TASK STATEMENT |
Make an exact transcript of the lines in the data below, starting with the one containing "M60->K on the" and going on through the one containing "## Around target F37 and S38", with both included and the pictures left out.

SUPPLIED RECORDS |

---*---

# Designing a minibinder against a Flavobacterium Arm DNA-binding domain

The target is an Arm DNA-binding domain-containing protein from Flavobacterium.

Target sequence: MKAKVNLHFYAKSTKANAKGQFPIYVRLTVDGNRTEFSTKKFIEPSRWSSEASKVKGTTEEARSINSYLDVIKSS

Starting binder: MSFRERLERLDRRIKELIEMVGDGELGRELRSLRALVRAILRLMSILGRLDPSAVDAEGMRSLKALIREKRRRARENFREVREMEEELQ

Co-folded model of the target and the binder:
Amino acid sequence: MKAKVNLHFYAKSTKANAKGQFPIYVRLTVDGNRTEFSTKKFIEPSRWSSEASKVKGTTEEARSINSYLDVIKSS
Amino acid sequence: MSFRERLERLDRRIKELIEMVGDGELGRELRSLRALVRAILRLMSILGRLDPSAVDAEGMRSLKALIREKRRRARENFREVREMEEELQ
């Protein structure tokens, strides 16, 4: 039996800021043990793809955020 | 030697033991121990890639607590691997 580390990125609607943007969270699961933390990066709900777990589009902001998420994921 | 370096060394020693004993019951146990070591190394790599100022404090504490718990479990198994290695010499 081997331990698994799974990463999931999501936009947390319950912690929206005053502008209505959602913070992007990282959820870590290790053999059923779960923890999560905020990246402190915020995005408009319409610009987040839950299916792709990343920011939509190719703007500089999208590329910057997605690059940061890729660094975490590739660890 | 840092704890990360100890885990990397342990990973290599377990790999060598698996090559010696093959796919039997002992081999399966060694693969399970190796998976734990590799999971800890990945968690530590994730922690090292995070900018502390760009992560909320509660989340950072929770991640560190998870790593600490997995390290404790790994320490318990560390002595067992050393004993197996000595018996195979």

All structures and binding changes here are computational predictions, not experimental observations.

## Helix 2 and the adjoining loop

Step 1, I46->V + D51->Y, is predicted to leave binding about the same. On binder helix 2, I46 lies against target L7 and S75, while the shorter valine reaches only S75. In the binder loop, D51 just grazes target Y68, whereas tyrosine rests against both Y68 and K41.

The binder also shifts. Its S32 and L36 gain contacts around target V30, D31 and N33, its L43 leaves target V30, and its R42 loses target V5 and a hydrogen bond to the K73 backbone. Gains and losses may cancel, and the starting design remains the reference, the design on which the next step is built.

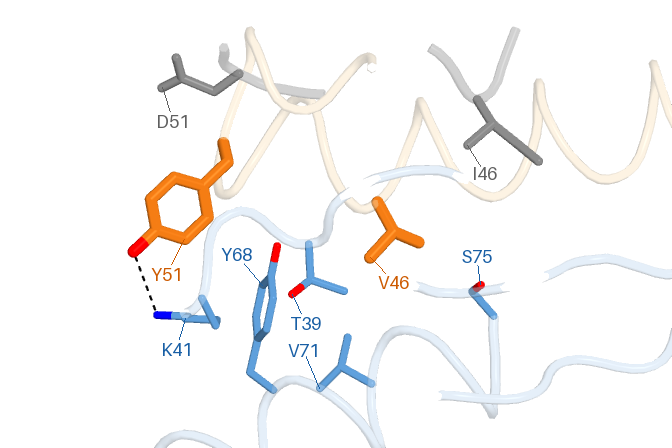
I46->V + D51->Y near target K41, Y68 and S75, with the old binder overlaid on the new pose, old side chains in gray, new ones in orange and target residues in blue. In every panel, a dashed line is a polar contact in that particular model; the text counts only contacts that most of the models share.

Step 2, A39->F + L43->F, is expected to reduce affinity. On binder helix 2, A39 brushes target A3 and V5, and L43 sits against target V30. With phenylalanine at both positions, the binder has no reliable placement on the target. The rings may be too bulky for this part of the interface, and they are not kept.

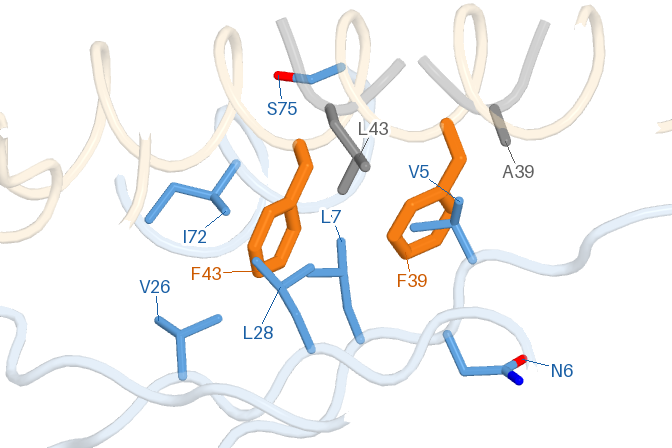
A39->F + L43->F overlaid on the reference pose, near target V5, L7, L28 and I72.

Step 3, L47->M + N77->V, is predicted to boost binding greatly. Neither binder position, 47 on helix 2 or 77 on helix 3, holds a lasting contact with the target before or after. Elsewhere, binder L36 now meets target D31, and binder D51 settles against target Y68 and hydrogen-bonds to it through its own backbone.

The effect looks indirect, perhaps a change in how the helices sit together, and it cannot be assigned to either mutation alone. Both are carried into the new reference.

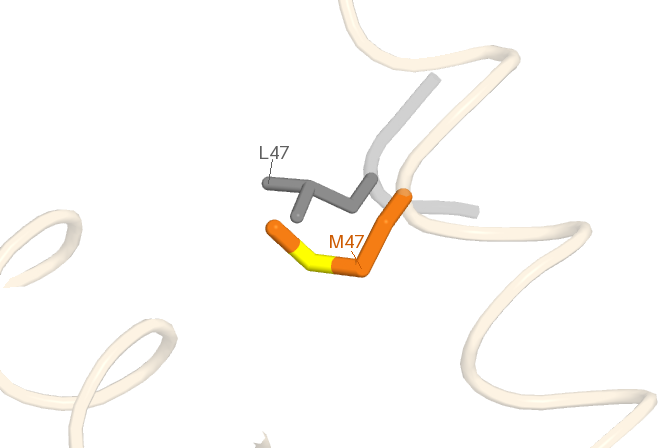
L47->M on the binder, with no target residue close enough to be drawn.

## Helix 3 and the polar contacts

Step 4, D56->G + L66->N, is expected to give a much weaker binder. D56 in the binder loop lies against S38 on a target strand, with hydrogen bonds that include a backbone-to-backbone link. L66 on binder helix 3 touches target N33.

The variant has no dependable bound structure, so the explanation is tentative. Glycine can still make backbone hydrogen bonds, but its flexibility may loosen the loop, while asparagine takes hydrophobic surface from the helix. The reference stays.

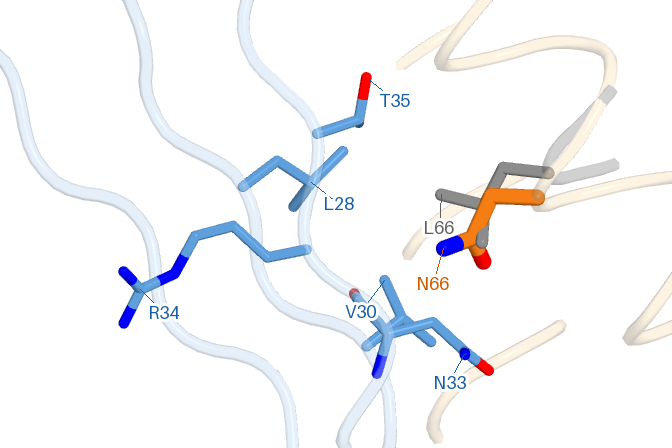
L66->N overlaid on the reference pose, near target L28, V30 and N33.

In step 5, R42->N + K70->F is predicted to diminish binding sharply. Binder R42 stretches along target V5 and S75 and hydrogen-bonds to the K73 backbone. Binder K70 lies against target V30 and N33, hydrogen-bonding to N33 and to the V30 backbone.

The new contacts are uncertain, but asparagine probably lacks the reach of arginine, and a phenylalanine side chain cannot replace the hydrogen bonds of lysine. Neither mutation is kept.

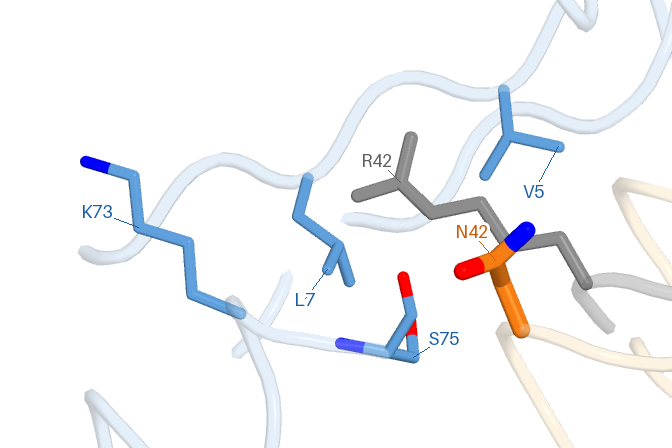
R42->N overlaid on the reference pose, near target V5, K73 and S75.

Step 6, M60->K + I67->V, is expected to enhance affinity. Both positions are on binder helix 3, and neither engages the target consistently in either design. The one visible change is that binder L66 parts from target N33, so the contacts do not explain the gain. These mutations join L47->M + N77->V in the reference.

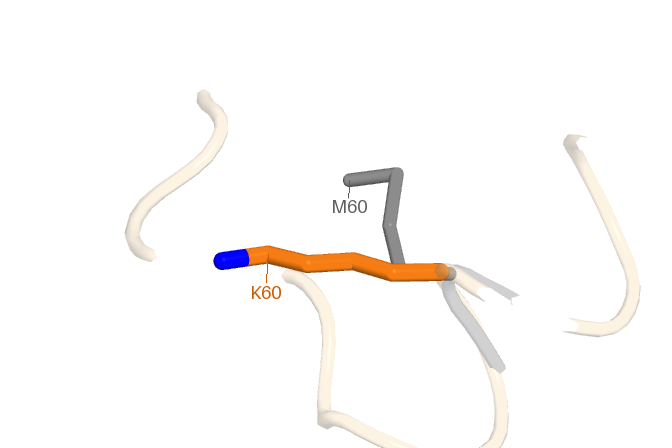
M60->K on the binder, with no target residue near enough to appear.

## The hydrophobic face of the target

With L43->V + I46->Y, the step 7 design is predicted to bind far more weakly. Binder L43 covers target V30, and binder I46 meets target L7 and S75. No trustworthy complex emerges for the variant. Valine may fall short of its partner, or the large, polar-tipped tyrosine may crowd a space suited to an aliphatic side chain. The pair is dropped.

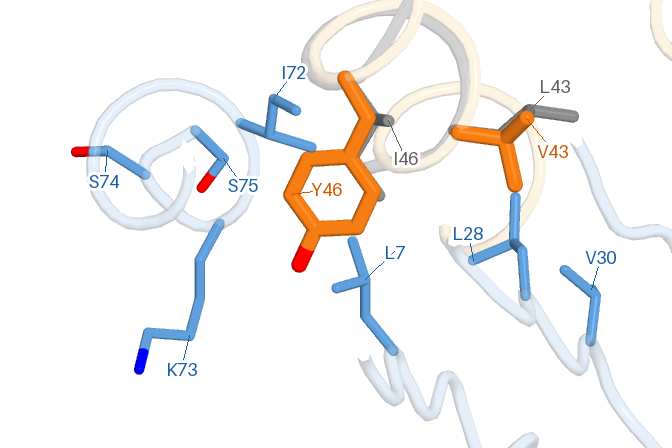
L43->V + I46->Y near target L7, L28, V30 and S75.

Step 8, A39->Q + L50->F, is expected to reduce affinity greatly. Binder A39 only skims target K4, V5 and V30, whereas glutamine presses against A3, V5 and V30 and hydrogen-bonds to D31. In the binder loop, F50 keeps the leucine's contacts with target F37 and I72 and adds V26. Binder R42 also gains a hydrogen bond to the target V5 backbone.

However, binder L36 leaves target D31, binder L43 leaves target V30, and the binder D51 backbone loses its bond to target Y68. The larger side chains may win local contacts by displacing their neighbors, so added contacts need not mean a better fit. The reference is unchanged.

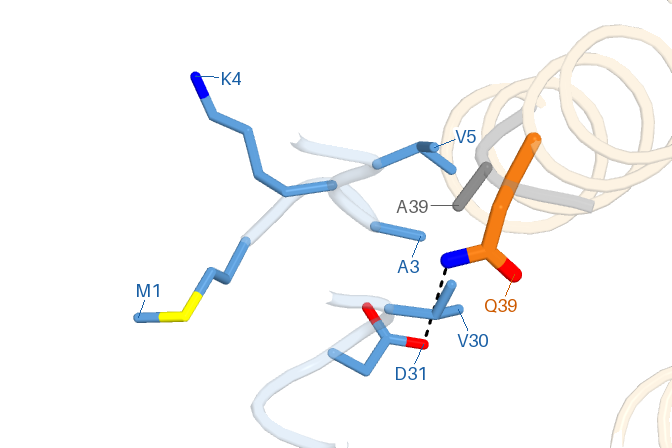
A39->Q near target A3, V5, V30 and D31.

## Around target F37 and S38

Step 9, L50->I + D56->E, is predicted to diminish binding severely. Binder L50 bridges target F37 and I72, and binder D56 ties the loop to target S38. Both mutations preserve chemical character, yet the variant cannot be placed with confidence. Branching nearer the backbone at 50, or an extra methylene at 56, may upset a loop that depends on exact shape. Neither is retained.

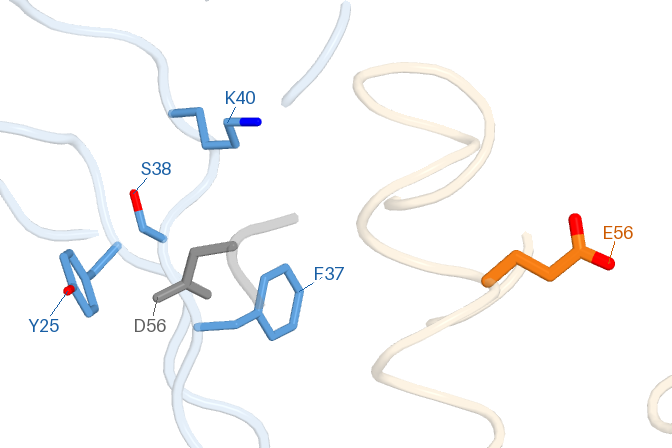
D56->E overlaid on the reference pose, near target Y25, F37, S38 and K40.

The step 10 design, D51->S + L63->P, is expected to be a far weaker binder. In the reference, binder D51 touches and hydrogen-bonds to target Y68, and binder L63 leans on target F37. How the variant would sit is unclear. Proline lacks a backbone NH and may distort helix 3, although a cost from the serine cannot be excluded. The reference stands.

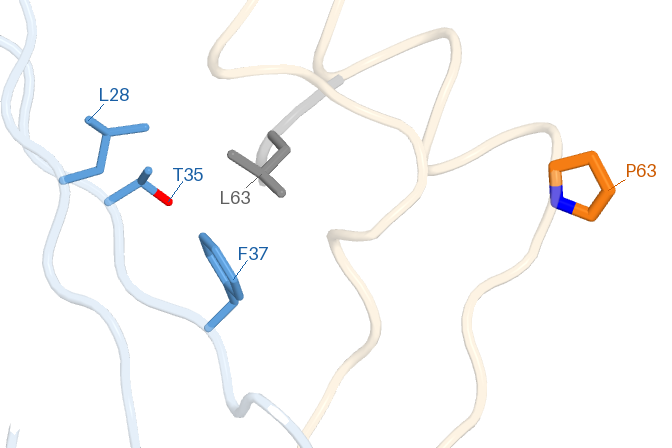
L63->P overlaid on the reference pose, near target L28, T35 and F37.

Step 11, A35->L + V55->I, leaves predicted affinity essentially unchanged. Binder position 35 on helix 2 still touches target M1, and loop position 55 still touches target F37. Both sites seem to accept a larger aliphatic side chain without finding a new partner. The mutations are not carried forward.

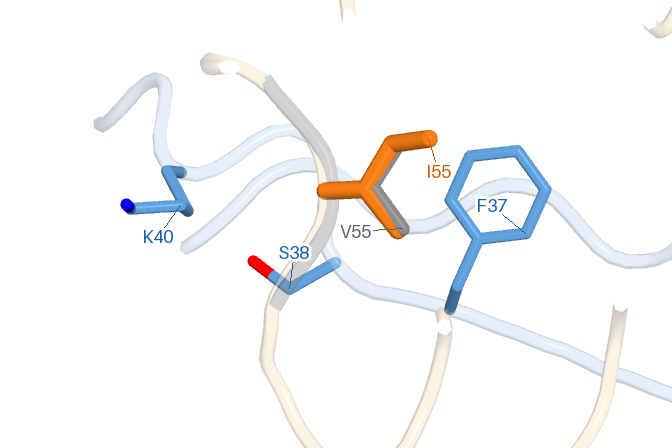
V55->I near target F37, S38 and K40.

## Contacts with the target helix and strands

---*---

WRITTEN ANSWER |
M60->K on the binder, with no target residue near enough to appear.

## The hydrophobic face of the target

With L43->V + I46->Y, the step 7 design is predicted to bind far more weakly. Binder L43 covers target V30, and binder I46 meets target L7 and S75. No trustworthy complex emerges for the variant. Valine may fall short of its partner, or the large, polar-tipped tyrosine may crowd a space suited to an aliphatic side chain. The pair is dropped.

L43->V + I46->Y near target L7, L28, V30 and S75.

Step 8, A39->Q + L50->F, is expected to reduce affinity greatly. Binder A39 only skims target K4, V5 and V30, whereas glutamine presses against A3, V5 and V30 and hydrogen-bonds to D31. In the binder loop, F50 keeps the leucine's contacts with target F37 and I72 and adds V26. Binder R42 also gains a hydrogen bond to the target V5 backbone.

However, binder L36 leaves target D31, binder L43 leaves target V30, and the binder D51 backbone loses its bond to target Y68. The larger side chains may win local contacts by displacing their neighbors, so added contacts need not mean a better fit. The reference is unchanged.

A39->Q near target A3, V5, V30 and D31.

## Around target F37 and S38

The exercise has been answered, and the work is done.